Sur ces 45 liaisons, 43 sont exploitées. Le FPTA semble donc avoir globalement rempli son objectif de maintien de toutes les liaisons nécessaires pour l'aménagement et le développement du territoire qui, bien que déficitaires, existaient avant le changement de cadre juridique européen et le " troisième paquet " de libéralisation.

Les liaisons qui n'ont pas être déclarées éligibles aux subventions du fonds et qui existaient auparavant sont toujours en exploitation, à une exception près, la plupart étant aujourd'hui exploitées sans aucune aide.

Au-delà du maintien quasi intégral des liaisons préexistantes, le FPTA a contribué à l'ouverture de quatre liaisons nouvelles, dont trois sont actuellement exploitées (Lorient-Lyon ; Saint-Etienne-Bordeaux ; Saint-Etienne-Nantes), un appel d'offres étant en cours pour l'exploitation de la quatrième (Le Havre-Rouen-Strasbourg).

Les moyens financiers du FPTA

La gestion financière du FPTA se caractérise par un taux de consommation des crédits relativement faible, puisqu'il est de 57,6 % en moyenne sur l'ensemble de la période 1er janvier 1995-15 septembre 1998, bien qu'il soit en augmentation.

En effet, la taxe a été perçue à compter du 15 janvier 1995 alors que les premières conventions n'ont été signées qu'en avril 1996 et ce, à cause des délais nécessaires tant à la mise en place du fonds qu'à la publication des obligations de service public, des avis d'appel d'offres au Journal officiel des Communautés européennes et du délai imposé avant la conclusion des appels d'offres.

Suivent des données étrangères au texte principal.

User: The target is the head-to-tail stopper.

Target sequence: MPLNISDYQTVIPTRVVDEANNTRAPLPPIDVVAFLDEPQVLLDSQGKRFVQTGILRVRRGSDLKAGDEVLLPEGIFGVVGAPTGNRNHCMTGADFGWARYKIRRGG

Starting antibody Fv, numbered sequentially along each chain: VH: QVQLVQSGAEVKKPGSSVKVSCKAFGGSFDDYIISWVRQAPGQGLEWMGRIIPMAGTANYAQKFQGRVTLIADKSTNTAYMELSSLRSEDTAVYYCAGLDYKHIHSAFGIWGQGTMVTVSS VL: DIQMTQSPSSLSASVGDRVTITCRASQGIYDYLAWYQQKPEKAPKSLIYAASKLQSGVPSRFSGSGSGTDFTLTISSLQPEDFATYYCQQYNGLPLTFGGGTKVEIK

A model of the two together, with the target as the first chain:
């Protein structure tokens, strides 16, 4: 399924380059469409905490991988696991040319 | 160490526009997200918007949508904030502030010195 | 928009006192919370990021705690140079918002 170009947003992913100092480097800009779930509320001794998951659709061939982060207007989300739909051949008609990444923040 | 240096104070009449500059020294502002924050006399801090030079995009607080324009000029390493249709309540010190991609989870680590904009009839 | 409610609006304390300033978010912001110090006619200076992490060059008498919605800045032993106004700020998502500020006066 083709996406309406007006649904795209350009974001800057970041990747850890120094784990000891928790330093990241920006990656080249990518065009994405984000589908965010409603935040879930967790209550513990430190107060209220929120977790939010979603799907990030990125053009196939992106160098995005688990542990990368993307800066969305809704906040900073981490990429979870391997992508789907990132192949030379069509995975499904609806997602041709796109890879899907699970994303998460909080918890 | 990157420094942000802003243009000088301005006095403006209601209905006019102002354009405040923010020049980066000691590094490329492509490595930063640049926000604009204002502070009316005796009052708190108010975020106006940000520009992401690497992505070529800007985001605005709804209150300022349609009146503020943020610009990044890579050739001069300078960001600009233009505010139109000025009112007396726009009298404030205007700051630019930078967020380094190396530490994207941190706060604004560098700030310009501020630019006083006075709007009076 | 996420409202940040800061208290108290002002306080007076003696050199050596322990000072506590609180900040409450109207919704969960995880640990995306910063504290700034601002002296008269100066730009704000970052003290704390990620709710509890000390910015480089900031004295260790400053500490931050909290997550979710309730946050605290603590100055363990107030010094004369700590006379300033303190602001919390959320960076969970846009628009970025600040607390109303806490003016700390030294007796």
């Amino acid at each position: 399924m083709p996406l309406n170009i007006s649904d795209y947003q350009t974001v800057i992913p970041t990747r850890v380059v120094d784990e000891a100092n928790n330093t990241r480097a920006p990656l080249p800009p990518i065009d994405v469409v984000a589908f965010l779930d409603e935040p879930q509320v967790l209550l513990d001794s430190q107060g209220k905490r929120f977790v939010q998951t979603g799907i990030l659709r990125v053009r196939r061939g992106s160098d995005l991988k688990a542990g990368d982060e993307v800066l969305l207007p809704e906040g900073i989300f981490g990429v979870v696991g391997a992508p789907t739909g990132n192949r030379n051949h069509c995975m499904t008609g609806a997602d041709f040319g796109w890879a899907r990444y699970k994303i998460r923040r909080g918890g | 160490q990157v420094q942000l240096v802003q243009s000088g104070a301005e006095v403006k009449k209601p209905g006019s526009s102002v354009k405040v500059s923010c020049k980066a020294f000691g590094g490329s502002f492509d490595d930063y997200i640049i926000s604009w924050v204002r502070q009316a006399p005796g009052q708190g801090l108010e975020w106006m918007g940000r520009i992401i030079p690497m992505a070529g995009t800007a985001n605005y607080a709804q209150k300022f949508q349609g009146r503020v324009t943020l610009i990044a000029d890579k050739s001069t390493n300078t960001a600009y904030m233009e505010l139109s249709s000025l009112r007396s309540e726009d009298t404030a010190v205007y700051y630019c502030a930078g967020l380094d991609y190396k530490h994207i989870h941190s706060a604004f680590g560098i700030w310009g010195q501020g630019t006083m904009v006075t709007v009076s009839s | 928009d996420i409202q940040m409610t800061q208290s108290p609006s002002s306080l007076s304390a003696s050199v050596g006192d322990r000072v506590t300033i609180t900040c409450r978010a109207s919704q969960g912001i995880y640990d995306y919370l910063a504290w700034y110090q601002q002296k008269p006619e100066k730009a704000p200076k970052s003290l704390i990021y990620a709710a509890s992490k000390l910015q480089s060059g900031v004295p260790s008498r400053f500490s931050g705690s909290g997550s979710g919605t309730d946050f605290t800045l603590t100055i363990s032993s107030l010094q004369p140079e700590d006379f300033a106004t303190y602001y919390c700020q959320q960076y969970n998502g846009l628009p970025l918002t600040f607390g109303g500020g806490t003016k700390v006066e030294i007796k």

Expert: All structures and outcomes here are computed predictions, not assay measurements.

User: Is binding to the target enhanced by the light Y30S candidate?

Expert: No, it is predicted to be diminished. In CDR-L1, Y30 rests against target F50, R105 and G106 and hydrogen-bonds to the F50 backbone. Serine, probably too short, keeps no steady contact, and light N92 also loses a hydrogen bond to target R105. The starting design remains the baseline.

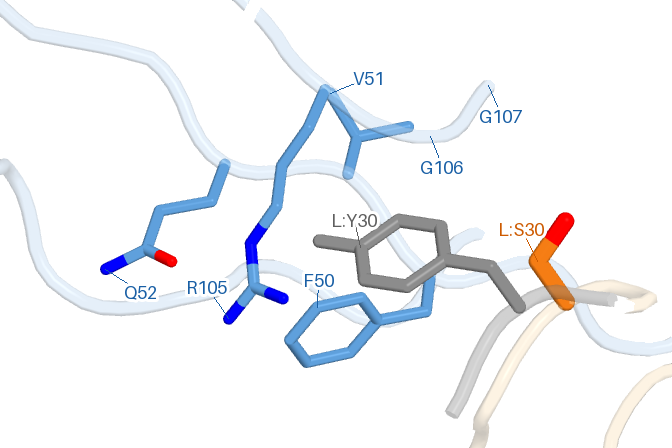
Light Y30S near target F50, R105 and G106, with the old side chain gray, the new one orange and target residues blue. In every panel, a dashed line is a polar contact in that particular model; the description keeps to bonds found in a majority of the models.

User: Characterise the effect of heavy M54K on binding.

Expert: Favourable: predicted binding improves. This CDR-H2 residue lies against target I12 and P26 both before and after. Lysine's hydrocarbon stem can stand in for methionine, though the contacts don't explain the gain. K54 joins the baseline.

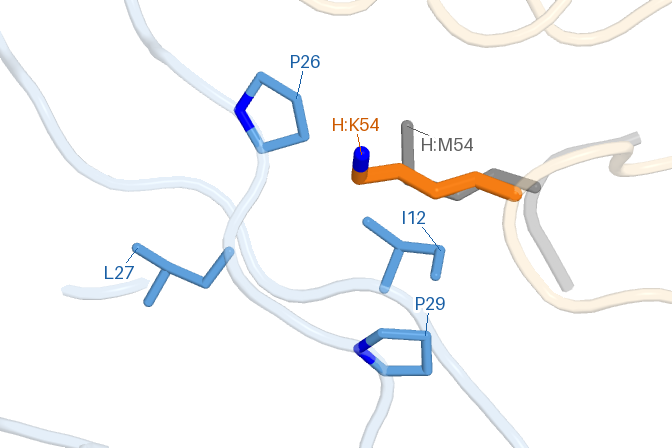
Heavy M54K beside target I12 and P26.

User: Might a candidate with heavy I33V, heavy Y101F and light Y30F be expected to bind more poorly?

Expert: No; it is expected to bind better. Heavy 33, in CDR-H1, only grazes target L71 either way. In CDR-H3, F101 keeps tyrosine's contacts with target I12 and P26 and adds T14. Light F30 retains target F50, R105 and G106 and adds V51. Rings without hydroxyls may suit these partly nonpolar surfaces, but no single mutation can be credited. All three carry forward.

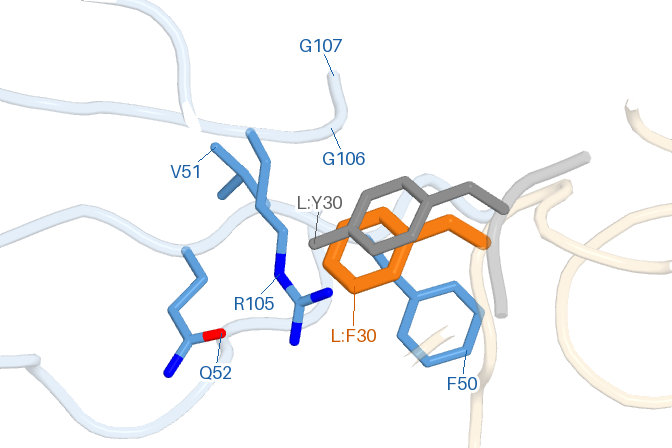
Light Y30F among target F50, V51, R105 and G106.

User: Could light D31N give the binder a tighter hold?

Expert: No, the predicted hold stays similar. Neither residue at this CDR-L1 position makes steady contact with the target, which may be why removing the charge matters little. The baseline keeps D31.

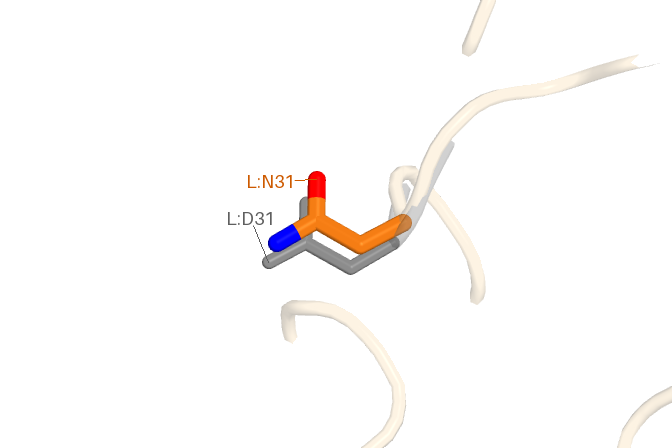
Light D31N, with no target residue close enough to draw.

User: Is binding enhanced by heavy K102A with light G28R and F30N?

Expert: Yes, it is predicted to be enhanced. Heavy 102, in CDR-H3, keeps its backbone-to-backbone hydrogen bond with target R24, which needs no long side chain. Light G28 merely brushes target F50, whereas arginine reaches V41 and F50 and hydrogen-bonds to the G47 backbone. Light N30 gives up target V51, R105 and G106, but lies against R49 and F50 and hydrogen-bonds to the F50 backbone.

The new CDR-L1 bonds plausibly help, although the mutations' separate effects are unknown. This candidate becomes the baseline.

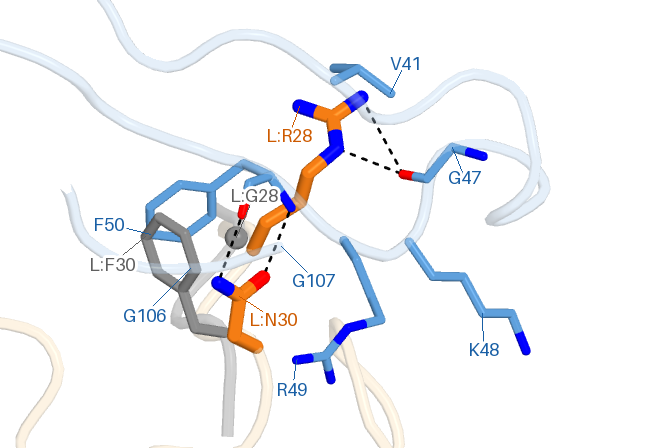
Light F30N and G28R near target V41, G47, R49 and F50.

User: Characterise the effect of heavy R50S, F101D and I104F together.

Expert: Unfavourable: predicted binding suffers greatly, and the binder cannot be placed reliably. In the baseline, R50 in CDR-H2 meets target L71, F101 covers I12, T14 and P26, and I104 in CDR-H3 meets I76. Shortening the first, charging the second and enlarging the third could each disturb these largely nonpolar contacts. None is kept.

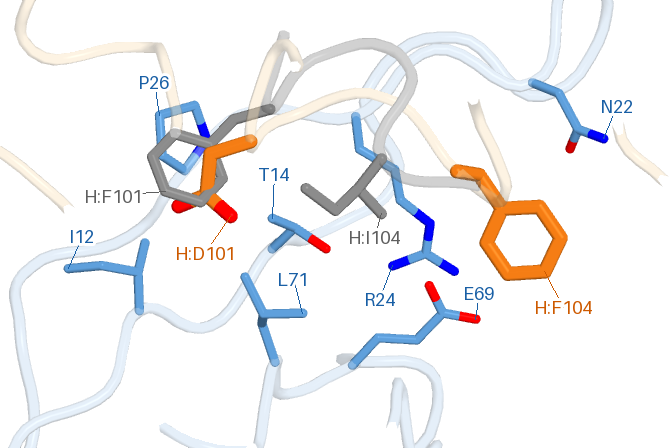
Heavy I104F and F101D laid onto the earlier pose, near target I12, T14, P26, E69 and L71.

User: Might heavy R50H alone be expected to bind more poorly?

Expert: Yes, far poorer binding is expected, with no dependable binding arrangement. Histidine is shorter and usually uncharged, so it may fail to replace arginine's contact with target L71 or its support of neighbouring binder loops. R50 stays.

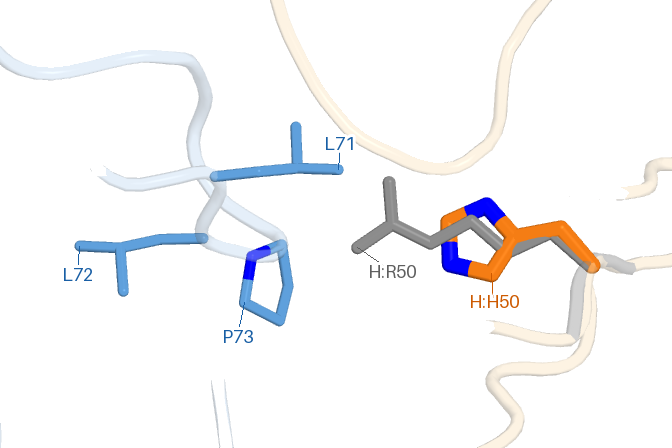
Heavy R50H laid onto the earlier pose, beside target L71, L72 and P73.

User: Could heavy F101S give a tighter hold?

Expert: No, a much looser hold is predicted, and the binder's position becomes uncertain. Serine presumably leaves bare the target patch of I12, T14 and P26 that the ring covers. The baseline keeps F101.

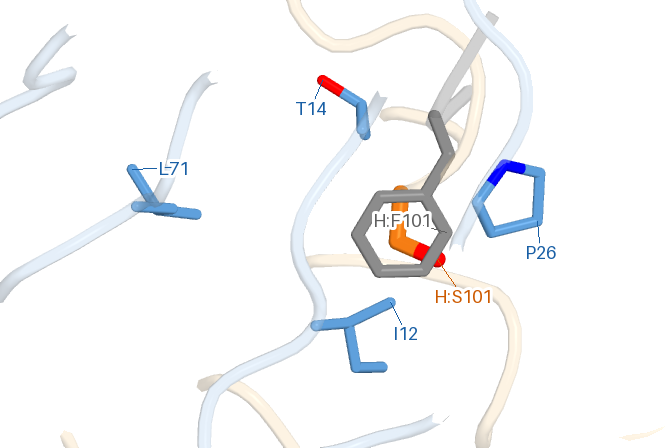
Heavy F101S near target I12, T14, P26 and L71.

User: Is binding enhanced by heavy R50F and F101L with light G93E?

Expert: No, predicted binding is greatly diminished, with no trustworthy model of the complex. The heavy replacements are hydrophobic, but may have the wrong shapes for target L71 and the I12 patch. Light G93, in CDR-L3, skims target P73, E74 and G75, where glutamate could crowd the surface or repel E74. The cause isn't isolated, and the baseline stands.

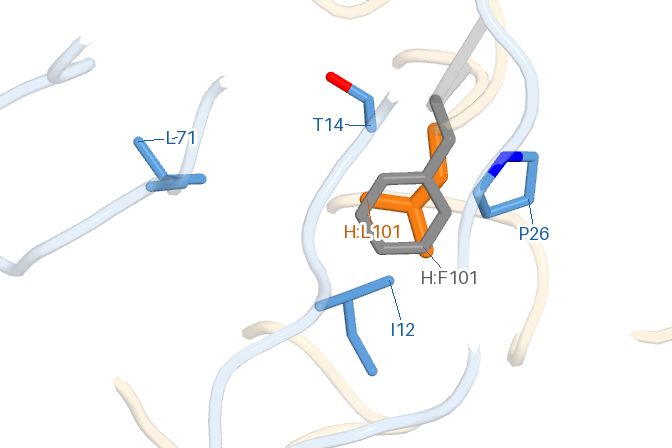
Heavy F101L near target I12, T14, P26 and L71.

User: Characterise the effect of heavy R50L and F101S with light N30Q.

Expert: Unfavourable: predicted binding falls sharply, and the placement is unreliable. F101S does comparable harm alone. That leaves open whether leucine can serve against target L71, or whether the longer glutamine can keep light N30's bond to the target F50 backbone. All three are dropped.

En conséquence, le taux de consommation des crédits a été de 25 % en 1996. La mise en place du régime transitoire et l'abaissement de la taxe de trois à un franc par billet ont conduit à une augmentation du taux de consommation des crédits et à une diminution du solde positif du compte d'affectation spéciale.

Le budget prévisionnel pour les exercices 1998 et 1999 s'établit comme suit :

BUDGET PRÉVISIONNEL DU FPTA EN 1998 ET 1999

(en millions de francs)

 

Estimation 1998

Prévision 1999

RESSOURCES :

 
 

Report de l'année précédente

158,7


125,7

Taxe perçue en 1998

48,5

51,0

Total des ressources

207,2

176,7

DÉPENSES :

 
 

Dépenses effectivement ordonnancées

81,5

80,0

SOLDE PRÉVISIONNEL

125,7

96,7

Source : DGAC

Les perpectives d'évolution des critères d'éligibilité

Le FPTA a fait l'objet d'une mission d'évaluation de ses conditions de fonctionnement par M. Henri Martre, à la demande des ministres chargés de l'aménagement du territoire et de l'aviation civile.

Ce rapport venant d'être remis, il est encore trop tôt pour estimer quelles sont celles des propositions formulées pour l'évolution de ce fonds auxquelles le Gouvernement proposera de donner suite.

Votre commission, quant à elle, renouvelle son souhait que le réexamen éventuel du fonctionnement du FPTA aille dans le sens d'un élargissement des critères d'éligibilité des liaisons aériennes à ce fonds.